Exercise instructions → When the line containing "Researcher: How about" appears in the listing below, set it down along with each later line through the end, exactly as written, and nothing before it.

Extracted data →
^^^^^^^^

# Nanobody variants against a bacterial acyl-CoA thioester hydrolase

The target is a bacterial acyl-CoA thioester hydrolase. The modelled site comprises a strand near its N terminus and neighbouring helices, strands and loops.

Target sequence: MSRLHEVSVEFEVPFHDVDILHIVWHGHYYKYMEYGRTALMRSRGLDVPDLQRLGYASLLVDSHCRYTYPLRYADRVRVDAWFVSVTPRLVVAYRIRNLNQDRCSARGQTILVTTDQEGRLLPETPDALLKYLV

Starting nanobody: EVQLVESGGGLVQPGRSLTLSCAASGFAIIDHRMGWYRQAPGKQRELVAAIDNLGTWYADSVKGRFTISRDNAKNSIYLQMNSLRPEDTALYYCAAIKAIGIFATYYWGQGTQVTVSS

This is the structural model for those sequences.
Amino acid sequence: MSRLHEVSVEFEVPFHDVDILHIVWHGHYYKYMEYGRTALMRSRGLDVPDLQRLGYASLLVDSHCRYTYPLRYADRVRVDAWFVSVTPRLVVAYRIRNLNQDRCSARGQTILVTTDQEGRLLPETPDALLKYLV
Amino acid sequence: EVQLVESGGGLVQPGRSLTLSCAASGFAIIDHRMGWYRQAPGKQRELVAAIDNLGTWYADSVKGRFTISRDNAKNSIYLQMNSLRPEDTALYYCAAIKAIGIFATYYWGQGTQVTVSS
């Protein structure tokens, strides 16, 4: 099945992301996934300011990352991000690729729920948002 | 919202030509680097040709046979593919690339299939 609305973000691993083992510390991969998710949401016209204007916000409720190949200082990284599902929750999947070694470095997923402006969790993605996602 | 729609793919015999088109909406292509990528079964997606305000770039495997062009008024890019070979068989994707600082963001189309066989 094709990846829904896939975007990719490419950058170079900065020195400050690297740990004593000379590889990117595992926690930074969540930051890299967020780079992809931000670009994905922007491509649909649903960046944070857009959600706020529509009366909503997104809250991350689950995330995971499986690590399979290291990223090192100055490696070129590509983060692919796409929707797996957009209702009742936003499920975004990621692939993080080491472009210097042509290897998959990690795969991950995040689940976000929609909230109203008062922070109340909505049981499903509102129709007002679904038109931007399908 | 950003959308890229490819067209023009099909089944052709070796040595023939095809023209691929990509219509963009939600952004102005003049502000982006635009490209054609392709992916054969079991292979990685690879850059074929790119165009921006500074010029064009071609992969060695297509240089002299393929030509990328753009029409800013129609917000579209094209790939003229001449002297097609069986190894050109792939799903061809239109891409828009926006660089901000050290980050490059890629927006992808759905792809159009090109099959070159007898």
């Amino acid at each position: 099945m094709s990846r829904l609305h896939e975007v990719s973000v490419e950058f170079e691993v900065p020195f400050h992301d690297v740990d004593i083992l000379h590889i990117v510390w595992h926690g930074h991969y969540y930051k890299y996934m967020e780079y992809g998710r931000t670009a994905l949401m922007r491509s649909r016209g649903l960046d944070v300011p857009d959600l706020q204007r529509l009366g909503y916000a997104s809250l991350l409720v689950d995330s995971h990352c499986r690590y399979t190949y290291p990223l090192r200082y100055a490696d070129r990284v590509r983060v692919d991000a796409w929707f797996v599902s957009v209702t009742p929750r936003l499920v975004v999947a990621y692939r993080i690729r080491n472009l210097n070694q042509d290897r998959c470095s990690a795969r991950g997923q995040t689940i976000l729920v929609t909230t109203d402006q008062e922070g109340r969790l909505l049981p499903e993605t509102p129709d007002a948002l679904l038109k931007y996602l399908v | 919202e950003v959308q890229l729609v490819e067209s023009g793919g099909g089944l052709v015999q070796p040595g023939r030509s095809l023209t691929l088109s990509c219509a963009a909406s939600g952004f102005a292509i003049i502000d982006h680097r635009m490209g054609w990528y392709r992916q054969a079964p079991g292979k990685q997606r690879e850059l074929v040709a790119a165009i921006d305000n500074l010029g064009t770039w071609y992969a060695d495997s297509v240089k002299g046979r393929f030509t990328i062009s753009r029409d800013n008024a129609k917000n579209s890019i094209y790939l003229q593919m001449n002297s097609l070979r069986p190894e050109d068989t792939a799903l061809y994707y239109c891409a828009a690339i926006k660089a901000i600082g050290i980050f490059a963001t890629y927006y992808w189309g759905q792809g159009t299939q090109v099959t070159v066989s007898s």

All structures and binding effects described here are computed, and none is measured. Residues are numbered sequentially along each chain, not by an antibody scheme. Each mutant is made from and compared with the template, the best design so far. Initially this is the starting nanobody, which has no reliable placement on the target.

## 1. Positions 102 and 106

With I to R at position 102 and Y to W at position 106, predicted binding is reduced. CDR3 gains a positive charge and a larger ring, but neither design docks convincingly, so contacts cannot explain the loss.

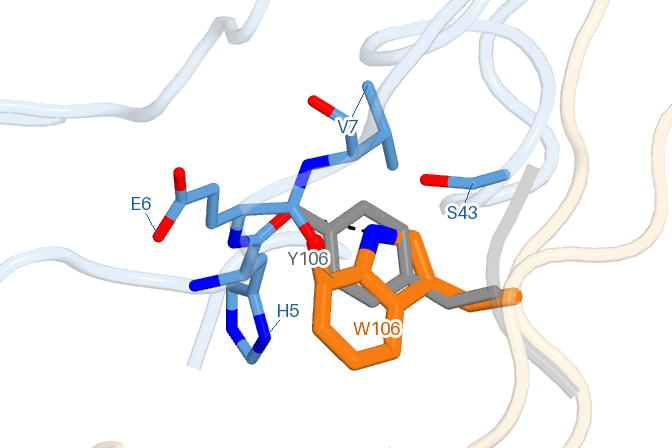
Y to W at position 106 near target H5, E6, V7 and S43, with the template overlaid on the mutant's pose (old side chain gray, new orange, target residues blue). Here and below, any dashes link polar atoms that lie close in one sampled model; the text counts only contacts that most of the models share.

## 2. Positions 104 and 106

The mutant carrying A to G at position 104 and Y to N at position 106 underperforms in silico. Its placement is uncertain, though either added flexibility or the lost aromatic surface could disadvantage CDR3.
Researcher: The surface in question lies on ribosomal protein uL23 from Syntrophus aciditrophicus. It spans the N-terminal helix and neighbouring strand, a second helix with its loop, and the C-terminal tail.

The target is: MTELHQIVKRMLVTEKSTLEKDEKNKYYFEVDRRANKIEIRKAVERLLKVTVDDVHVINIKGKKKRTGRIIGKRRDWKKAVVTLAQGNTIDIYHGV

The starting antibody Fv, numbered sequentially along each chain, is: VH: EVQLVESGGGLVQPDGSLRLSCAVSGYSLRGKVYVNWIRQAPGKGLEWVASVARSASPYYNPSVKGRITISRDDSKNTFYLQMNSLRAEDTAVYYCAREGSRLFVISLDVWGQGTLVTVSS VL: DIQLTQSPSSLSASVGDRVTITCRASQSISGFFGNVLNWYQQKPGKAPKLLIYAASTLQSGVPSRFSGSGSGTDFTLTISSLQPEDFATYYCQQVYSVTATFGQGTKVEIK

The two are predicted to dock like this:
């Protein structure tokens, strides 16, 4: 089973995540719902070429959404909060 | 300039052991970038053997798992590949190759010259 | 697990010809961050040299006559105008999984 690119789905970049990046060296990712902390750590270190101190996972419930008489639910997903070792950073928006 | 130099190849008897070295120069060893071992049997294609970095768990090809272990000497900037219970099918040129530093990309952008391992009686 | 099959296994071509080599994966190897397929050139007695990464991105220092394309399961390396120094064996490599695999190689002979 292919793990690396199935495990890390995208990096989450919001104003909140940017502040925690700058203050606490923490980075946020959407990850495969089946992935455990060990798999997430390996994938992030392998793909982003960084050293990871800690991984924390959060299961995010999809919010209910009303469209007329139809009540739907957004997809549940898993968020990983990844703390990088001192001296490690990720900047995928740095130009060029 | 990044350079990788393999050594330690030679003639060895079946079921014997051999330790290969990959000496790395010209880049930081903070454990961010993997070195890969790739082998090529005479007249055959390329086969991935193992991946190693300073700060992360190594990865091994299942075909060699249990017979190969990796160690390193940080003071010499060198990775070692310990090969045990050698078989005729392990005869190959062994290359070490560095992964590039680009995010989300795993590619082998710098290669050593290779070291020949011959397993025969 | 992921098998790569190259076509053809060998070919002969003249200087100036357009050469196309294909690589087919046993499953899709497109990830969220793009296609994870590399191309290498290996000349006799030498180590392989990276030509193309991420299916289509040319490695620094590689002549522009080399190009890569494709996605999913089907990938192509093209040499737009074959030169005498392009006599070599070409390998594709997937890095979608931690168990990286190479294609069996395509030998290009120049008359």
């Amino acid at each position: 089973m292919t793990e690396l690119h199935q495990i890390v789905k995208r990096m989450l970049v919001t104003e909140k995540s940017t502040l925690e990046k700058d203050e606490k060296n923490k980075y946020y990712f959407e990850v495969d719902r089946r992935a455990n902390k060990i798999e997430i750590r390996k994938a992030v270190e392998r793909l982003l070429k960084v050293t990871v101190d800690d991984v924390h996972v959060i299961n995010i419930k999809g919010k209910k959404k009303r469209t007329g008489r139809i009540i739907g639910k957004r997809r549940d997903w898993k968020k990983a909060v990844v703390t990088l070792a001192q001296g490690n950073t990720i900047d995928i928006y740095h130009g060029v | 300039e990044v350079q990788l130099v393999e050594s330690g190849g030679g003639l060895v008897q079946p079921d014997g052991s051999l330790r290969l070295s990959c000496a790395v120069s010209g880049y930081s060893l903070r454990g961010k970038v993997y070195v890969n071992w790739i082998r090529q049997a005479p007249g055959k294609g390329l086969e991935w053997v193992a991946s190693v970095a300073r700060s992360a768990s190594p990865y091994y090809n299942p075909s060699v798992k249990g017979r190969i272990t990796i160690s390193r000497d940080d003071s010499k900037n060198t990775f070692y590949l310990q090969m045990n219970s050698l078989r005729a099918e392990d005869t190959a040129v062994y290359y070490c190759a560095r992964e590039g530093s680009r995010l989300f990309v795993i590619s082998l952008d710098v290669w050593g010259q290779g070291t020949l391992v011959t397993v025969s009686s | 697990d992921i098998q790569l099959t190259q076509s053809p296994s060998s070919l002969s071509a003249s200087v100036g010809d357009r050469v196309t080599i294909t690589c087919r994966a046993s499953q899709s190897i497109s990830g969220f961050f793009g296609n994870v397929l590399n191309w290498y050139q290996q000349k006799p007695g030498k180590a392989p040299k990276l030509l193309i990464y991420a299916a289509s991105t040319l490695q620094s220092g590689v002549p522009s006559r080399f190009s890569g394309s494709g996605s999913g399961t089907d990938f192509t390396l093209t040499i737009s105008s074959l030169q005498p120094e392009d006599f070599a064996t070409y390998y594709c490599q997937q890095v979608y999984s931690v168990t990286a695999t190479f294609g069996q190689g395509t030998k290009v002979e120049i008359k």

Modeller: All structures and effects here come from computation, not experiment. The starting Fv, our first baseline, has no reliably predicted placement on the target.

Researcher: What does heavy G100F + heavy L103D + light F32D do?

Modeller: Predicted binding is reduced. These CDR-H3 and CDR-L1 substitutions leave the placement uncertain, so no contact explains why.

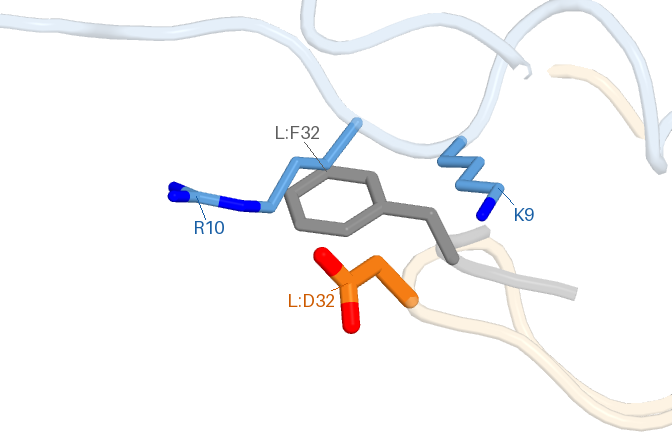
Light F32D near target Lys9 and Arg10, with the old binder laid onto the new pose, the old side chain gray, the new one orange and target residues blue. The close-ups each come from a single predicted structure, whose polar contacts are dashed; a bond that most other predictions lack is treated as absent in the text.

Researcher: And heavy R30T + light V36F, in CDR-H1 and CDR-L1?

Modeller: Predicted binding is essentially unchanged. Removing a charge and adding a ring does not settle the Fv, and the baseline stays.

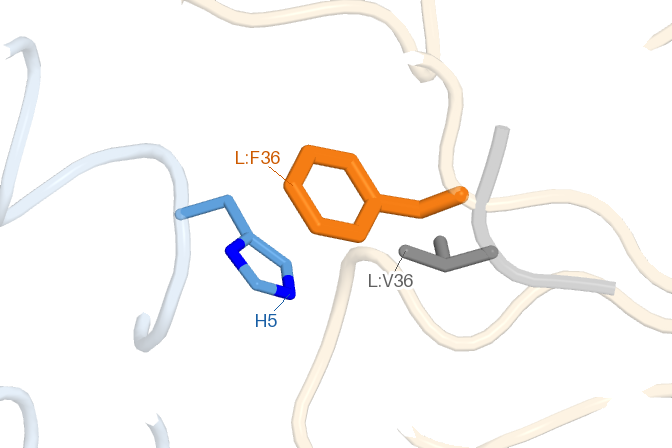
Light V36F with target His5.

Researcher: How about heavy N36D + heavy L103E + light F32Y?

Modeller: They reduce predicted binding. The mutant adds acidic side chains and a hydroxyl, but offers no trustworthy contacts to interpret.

^^^^^^^^

Exercise result →
Researcher: How about heavy N36D + heavy L103E + light F32Y?

Modeller: They reduce predicted binding. The mutant adds acidic side chains and a hydroxyl, but offers no trustworthy contacts to interpret.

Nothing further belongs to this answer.